Dalam modus topengan, seluruh data calon debitur dibuat fiktif. Nama, identitas, hingga alamat tidak pernah ada, namun dana kredit tetap dicairkan dan langsung dinikmati oleh para pelaku.
Sedangkan pada modus tempilan, tersangka menggunakan data kependudukan warga sungguhan agar tampak memenuhi syarat administratif.
Dalam pola ini, warga yang datanya dipinjam biasanya mengetahui, namun hanya menerima sebagian kecil dana dari pencairan, sementara sebagian besar dikuasai pelaku.
Untuk memuluskan aksinya, tersangka juga memodifikasi elemen data penting seperti usia, status perkawinan, dan alamat. Perubahan tersebut dilakukan untuk membuat pengajuan kredit terlihat sah secara sistem administrasi bank.
Deddy menyebut, penyidik menemukan indikasi bahwa para tersangka saling bekerja sama untuk menutupi transaksi dan mengelabui sistem internal bank.

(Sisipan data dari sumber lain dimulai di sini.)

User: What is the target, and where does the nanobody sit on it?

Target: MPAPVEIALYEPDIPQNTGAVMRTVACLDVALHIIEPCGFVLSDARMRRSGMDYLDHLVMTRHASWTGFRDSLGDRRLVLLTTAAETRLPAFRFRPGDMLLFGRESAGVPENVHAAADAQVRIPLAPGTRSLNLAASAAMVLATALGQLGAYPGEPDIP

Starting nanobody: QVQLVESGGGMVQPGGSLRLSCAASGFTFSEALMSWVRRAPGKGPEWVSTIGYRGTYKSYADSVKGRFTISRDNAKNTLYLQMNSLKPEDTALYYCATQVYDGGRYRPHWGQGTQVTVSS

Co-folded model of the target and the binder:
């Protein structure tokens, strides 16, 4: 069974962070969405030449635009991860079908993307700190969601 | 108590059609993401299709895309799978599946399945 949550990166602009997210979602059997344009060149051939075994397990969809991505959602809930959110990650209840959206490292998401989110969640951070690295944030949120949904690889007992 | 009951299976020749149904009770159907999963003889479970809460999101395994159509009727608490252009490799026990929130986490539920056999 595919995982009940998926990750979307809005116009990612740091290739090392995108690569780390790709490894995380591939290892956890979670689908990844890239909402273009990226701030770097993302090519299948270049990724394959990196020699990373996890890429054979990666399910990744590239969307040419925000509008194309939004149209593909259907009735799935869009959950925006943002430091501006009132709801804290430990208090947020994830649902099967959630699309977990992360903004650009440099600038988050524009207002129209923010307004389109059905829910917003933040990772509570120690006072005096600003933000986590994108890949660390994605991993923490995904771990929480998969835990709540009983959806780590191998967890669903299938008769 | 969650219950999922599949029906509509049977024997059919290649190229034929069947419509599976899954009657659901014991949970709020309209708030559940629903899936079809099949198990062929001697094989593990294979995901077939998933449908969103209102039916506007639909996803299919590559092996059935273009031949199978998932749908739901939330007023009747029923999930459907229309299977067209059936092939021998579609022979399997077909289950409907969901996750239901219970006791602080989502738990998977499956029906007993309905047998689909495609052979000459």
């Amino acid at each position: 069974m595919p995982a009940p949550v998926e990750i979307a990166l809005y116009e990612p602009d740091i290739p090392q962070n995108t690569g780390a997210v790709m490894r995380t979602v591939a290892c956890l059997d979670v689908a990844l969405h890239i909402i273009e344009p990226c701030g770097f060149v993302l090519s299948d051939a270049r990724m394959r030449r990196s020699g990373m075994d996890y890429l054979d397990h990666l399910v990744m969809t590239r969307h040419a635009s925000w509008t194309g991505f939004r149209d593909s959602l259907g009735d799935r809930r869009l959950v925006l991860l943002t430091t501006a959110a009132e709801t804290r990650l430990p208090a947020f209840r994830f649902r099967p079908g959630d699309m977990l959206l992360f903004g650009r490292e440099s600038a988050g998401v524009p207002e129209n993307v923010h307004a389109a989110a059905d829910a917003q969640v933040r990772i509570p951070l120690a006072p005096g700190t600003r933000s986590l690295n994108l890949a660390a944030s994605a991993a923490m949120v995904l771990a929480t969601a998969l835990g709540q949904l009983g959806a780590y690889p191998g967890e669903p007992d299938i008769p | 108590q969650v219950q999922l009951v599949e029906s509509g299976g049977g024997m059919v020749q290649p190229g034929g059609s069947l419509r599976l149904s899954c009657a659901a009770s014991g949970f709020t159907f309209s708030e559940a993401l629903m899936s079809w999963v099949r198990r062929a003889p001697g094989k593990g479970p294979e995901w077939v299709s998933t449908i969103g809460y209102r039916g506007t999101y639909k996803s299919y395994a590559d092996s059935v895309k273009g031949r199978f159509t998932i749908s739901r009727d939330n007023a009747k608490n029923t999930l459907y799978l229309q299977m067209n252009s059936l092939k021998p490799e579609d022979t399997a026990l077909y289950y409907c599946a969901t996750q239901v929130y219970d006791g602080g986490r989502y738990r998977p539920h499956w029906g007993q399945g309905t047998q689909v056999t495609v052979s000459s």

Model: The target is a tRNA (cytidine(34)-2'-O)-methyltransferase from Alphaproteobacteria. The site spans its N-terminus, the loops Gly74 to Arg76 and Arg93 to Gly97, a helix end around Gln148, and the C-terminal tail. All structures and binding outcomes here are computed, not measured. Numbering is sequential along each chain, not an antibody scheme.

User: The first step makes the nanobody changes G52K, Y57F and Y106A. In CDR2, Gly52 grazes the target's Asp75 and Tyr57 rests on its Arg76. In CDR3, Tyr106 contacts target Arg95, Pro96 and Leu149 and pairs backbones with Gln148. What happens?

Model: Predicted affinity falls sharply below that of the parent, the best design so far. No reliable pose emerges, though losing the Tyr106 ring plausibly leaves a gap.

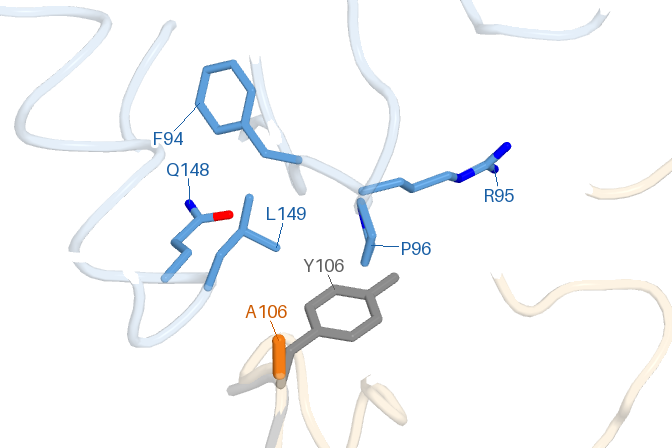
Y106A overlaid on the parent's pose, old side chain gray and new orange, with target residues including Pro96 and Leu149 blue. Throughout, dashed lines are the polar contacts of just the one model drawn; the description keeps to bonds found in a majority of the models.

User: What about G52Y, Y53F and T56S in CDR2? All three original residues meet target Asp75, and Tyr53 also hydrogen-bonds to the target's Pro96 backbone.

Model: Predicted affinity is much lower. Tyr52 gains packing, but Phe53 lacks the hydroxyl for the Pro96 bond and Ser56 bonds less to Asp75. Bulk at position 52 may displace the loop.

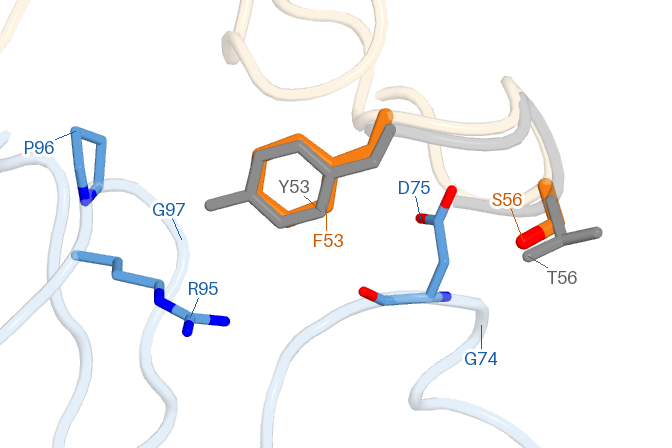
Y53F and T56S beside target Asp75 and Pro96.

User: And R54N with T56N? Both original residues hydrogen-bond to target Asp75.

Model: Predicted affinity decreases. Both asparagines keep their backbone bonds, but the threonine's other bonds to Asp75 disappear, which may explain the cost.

“Kami akan mengembangkan penyidikan jika ditemukan pihak lain yang terlibat atau mengetahui tetapi tidak mengambil tindakan,” ujarnya.
Selain pemeriksaan administratif, tim kejaksaan juga melakukan penelusuran aset (asset tracing) guna memastikan seluruh aliran dana kredit fiktif dapat ditelusuri. Langkah ini mencakup pemeriksaan terhadap rekening, aset, maupun properti milik tersangka.
Dari hasil audit Badan Pengawasan Keuangan dan Pembangunan (BPKP) Perwakilan Kalimantan Utara, total kerugian negara dalam kasus ini mencapai Rp2,195 miliar.
Namun hingga kini, penyidik telah berhasil mengamankan Rp341 juta sebagai bagian dari pemulihan kerugian negara.
Kejaksaan juga menyoroti peran sebagian warga yang terlibat dalam modus “tempilan”. Meski mereka menerima dana dalam jumlah kecil, tetap dihimbau untuk mengembalikan uang yang diperoleh dari pencairan fiktif tersebut.
“Kami memahami sebagian warga mungkin tidak sepenuhnya sadar menjadi bagian dari praktik ini. Tapi prinsip kami jelas, setiap dana negara yang keluar di luar ketentuan harus dikembalikan,” tegas Deddy.
Hingga kini, 88 saksi dan satu ahli telah diperiksa dalam kasus ini. Setelah seluruh berkas perkara dinyatakan lengkap, Kejari Tarakan akan segera melimpahkan kasus ke Pengadilan Tindak Pidana Korupsi (Tipikor) Samarinda untuk disidangkan.
Deddy memastikan penyidikan tidak berhenti pada tiga tersangka yang sudah ditahan.
“Kami terus membuka peluang pengembangan perkara, termasuk menelusuri kemungkinan keterlibatan pihak internal bank maupun instansi lain yang mengetahui praktik ini,” pungkasnya.(Tk12).